- Directed by: Mike Newell
- Screenplay by: Louise Fennell
- Produced by: John Gore; Richard Holmes; Francis Hopkinson;
- Starring: Joan Collins; Isabella Rossellini;
- Cinematography: Mike Eley
- Production company: John Gore Studios
- Country: United Kingdom
- Language: English

= My Duchess =

British drama film

My Duchess is an upcoming British biographical drama film based on the later years of Wallis Simpson.
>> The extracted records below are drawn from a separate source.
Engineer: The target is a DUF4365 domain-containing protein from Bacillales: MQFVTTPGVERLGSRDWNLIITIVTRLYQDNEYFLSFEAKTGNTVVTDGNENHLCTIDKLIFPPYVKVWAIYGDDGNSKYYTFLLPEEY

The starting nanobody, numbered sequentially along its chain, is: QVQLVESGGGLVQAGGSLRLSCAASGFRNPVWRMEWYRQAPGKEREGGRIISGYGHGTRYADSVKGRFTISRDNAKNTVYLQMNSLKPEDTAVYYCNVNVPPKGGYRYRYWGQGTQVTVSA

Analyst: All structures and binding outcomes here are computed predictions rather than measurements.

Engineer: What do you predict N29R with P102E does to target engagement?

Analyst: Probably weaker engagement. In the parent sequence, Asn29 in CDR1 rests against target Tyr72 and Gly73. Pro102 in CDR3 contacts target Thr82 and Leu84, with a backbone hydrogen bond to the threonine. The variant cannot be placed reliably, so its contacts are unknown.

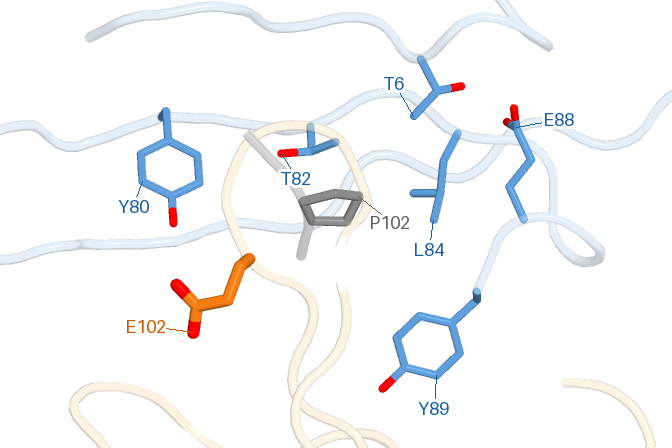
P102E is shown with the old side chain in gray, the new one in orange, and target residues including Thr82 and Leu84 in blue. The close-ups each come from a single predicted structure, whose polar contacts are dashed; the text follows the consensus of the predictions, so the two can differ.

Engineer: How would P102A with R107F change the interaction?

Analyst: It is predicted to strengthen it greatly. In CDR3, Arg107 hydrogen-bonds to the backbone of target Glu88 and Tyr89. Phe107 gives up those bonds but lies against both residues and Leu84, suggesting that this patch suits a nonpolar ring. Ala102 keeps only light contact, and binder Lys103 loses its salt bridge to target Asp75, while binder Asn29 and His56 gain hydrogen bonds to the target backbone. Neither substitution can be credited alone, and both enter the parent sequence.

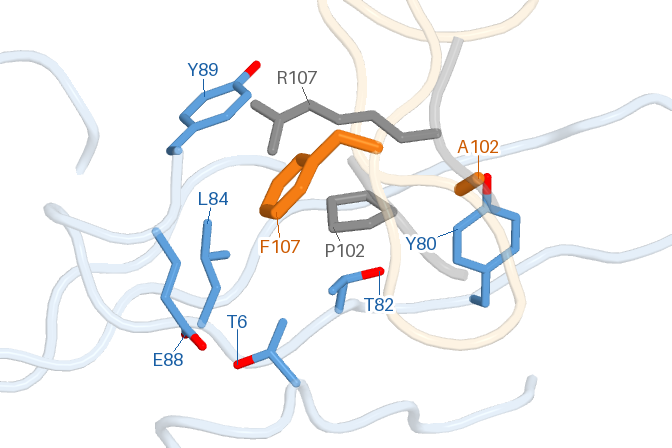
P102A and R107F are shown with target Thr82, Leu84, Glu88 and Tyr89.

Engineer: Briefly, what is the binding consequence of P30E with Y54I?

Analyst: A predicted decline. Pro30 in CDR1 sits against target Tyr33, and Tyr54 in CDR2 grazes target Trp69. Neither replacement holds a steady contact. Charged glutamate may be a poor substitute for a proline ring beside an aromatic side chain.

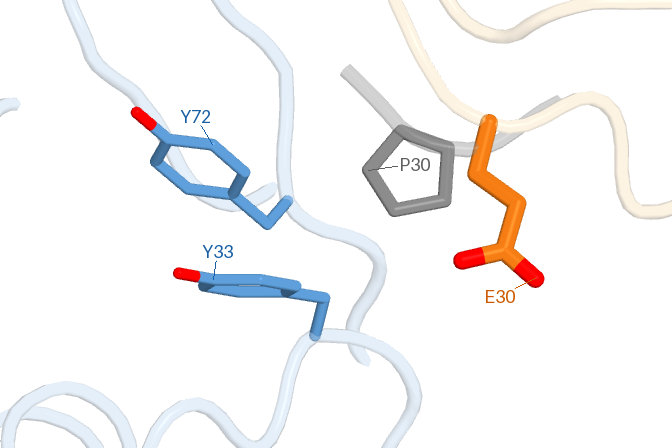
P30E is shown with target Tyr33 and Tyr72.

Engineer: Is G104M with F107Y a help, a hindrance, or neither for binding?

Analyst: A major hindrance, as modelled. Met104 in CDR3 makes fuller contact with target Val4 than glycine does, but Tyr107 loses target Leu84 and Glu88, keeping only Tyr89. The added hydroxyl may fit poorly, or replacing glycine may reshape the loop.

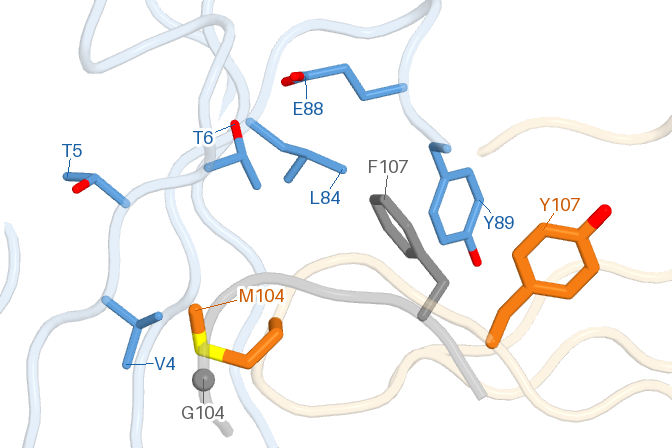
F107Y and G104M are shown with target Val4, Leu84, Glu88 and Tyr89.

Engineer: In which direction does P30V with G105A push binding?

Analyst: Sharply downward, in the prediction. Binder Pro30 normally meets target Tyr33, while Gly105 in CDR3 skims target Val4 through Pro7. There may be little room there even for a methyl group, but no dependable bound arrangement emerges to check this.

It was directed by Mike Newell, and stars Joan Collins and Isabella Rossellini.

==Premise==
The film documents the later years in the life of Wallis Simpson.

==Cast==
- Joan Collins as Wallis Simpson
- Isabella Rossellini as Suzanne Blum
- Buom Tihngang as Louis
- Miranda Richardson as Lady Diana Mosley
- Charles Dance as Lord Mountbatten
- Laurent Lafitte as Jean-Claude de Montalbon
- Yves Heck as Antoine
- Roxane Duran as Marianna
- Jill Baker as Lady Monckton
- Lambert Wilson as General Georges Spillman
- Philippe Spall as Dr. D'Ath
- Richard Meek as Daisy
- David Langham as Chou Chou
- David Bamber as Sir Godfrey Morley

==Production==
The film is written by Louise Fennell and directed by Mike Newell. It is produced by John Gore, Richard Holmes and Francis Hopkinson for John Gore Studios. It was originally titled In Bed with the Duchess and The Bitter End.

The film charts the final years of Wallis Simpson, the American divorcee who became the Duchess of Windsor after marrying King Edward VIII, the British King who chose love over duty.

The cast features Joan Collins as Wallis Simpson and also includes Isabella Rossellini as Suzanne Blum, a French lawyer and confidante of Simpson. Speaking to The Guardian, Collins said she took the role at the age of 91 because it had "a very good script and it’s a great part for me. I've always been fascinated by Wallis, because I think she was unfairly treated".

Principal photography began in May 2025 in London and the South-East of England. That same month, Miranda Richardson, Charles Dance, Laurent Lafitte, Buom Tihngang, Yves Heck, Roxane Duran, Jill Baker, Lambert Wilson, Philippe Spall, Richard Meek, David Langham, and David Bamber joined the cast.

My Duchess is executive produced by Hilary Strong, Michael Foster and Percy Gibson. It also marks the first production to shoot on the historic stages of Ealing Studios following its recent expansion and renovation.